→ **WORK REQUIRED**: Give again only those lines from the start of the entries through the line holding "Here is the", leaving them as they are.

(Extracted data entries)
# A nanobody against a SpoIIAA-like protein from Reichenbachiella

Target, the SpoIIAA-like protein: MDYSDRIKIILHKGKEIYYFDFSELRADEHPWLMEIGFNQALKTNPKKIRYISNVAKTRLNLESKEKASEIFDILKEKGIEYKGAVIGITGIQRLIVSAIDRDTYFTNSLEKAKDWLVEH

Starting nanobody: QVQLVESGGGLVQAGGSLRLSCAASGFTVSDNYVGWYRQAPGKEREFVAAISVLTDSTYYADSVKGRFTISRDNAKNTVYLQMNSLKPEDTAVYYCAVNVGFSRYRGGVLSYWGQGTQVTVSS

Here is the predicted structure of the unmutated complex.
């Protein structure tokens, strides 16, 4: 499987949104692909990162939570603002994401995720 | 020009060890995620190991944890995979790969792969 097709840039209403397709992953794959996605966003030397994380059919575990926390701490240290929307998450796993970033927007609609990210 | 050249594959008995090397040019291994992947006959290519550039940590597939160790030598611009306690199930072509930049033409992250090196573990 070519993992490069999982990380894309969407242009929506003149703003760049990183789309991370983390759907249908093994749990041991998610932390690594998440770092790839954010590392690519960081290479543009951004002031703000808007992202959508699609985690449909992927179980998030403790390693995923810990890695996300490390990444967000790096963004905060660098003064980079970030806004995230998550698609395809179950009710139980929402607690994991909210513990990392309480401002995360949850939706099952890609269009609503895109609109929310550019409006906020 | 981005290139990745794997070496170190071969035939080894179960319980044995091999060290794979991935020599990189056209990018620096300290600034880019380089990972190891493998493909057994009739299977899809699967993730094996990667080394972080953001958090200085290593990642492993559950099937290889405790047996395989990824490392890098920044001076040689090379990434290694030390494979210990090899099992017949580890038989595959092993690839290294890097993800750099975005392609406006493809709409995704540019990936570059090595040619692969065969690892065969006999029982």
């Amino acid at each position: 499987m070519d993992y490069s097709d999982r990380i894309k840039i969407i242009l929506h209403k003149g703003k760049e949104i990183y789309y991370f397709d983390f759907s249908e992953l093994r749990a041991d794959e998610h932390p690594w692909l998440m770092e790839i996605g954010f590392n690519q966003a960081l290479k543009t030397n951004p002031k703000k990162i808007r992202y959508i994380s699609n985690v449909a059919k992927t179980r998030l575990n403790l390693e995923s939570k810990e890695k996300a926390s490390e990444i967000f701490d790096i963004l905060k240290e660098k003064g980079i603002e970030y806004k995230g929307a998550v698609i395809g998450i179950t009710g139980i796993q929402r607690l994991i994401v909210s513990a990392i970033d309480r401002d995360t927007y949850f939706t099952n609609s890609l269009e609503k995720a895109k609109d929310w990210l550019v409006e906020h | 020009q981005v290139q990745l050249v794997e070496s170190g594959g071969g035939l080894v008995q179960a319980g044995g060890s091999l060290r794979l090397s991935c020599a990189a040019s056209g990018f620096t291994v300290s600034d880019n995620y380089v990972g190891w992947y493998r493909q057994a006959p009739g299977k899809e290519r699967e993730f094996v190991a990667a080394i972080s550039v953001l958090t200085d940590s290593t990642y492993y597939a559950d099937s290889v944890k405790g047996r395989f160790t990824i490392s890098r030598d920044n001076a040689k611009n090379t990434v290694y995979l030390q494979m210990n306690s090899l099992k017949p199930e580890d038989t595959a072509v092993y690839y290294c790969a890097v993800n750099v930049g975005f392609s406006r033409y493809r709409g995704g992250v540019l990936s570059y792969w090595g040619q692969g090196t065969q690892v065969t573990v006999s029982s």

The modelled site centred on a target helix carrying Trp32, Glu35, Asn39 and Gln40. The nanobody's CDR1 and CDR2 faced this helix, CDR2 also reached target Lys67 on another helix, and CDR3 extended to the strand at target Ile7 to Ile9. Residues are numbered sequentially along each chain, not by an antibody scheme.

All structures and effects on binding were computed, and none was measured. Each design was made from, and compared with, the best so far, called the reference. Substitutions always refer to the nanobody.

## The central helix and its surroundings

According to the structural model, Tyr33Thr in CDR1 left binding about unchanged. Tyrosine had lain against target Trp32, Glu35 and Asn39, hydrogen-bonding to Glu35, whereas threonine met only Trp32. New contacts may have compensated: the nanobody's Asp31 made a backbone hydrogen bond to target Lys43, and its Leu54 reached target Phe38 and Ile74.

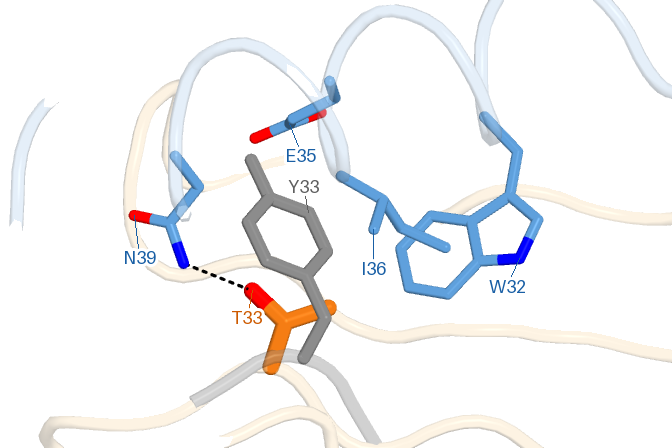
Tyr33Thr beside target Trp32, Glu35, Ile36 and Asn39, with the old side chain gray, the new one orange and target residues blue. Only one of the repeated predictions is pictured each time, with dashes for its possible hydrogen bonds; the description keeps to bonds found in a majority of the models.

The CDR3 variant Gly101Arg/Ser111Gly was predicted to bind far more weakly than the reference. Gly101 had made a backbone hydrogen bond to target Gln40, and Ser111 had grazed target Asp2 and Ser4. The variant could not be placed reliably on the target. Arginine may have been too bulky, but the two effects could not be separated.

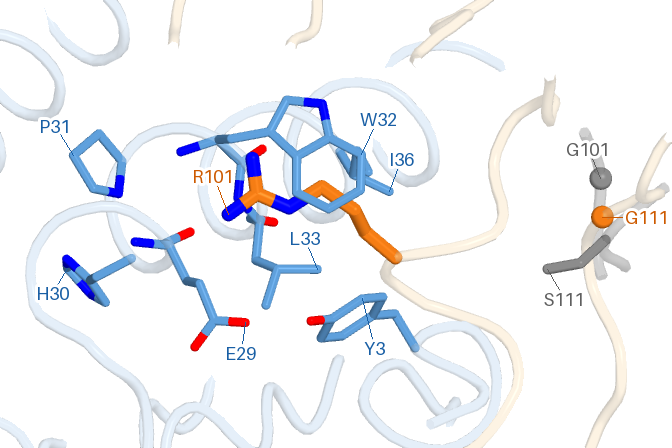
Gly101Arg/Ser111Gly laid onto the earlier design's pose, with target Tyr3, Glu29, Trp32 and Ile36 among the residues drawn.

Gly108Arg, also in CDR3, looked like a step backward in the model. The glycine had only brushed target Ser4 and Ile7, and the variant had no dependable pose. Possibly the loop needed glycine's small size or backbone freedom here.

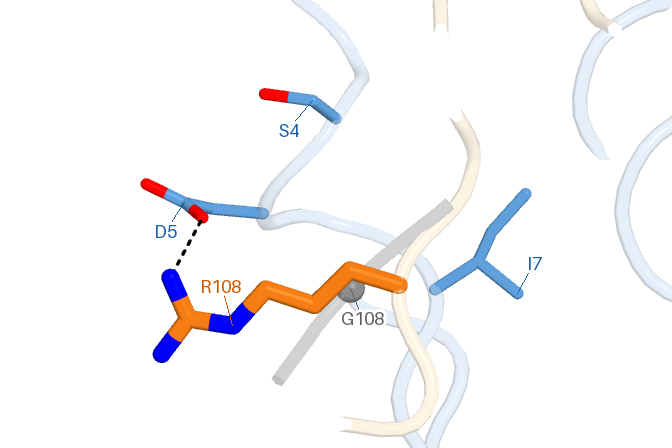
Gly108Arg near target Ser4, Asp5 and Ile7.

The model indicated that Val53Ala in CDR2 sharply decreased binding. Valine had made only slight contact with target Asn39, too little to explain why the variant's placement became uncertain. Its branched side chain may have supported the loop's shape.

→ **OUTPUT**:
# A nanobody against a SpoIIAA-like protein from Reichenbachiella

Target, the SpoIIAA-like protein: MDYSDRIKIILHKGKEIYYFDFSELRADEHPWLMEIGFNQALKTNPKKIRYISNVAKTRLNLESKEKASEIFDILKEKGIEYKGAVIGITGIQRLIVSAIDRDTYFTNSLEKAKDWLVEH

Starting nanobody: QVQLVESGGGLVQAGGSLRLSCAASGFTVSDNYVGWYRQAPGKEREFVAAISVLTDSTYYADSVKGRFTISRDNAKNTVYLQMNSLKPEDTAVYYCAVNVGFSRYRGGVLSYWGQGTQVTVSS

Here is the predicted structure of the unmutated complex.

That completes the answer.